◆ Supplied material
=====

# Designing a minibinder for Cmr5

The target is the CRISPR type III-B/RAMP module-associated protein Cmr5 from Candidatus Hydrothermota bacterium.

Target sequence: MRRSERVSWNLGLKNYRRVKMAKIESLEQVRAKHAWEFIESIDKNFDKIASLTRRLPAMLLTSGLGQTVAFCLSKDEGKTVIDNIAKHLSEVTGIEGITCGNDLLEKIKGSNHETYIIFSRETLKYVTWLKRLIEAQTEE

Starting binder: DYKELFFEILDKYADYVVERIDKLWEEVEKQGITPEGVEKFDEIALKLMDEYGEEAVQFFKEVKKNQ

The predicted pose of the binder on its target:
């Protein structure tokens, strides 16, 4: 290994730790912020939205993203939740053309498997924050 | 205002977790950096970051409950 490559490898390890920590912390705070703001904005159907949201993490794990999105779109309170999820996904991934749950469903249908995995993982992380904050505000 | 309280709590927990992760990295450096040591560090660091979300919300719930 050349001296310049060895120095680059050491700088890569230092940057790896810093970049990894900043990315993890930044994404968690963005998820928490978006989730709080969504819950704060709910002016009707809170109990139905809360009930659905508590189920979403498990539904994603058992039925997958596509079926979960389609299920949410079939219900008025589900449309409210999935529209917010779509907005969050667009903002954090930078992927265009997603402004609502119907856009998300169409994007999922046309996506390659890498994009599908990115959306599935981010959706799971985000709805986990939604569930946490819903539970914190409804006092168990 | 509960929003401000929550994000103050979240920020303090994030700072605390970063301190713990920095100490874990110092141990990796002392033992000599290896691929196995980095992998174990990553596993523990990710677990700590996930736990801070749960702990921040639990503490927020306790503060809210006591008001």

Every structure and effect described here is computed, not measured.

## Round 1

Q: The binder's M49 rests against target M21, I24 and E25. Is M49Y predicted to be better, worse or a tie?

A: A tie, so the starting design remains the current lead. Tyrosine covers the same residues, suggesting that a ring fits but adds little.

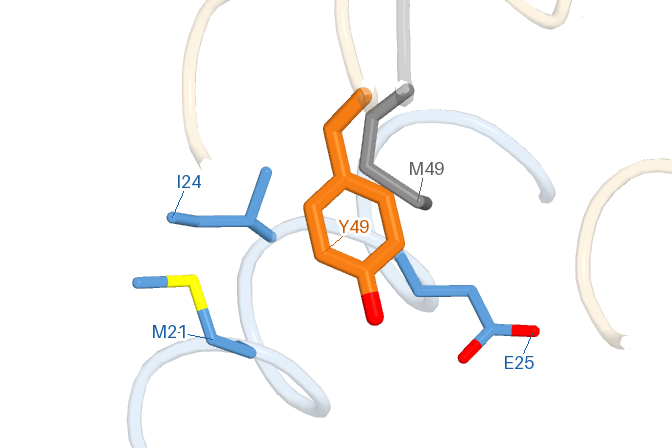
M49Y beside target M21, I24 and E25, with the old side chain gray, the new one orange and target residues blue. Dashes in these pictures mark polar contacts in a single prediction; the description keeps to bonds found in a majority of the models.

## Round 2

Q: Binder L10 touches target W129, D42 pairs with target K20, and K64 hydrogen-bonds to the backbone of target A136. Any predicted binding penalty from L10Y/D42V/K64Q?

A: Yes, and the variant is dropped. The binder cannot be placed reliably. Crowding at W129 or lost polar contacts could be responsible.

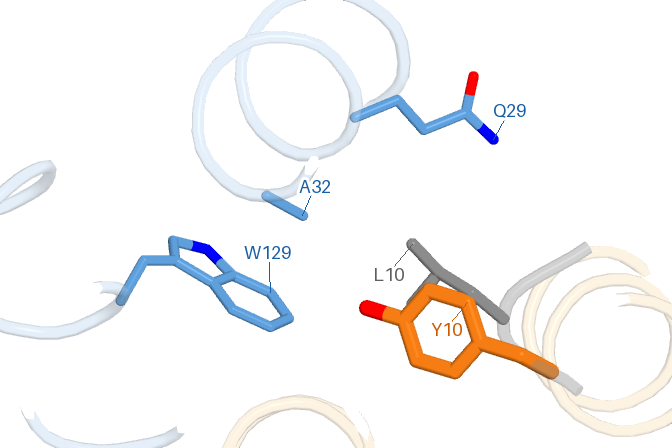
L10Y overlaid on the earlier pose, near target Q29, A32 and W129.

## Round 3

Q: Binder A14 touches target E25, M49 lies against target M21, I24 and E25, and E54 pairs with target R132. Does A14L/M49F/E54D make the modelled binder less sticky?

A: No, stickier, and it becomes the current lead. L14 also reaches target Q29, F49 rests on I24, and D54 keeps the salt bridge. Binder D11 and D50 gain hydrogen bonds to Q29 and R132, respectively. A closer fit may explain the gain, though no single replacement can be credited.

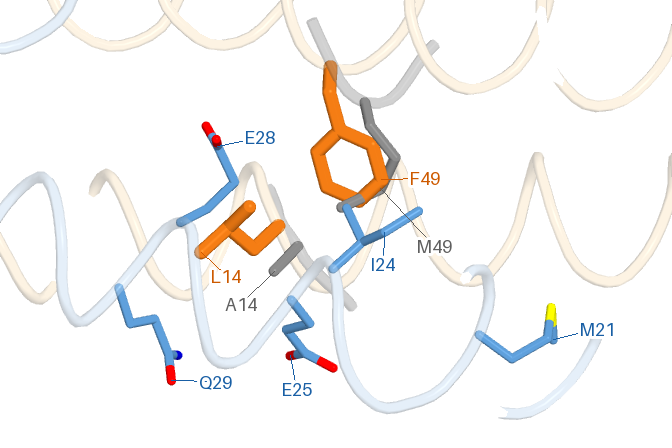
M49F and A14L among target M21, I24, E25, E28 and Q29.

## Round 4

=====

◆ Task directions
Write down, word for word, the lines above from the one containing "L10Y overlaid on" through the one containing "Q: Binder A14", both ends included.

◆ Reply to the task
L10Y overlaid on the earlier pose, near target Q29, A32 and W129.

## Round 3

Q: Binder A14 touches target E25, M49 lies against target M21, I24 and E25, and E54 pairs with target R132. Does A14L/M49F/E54D make the modelled binder less sticky?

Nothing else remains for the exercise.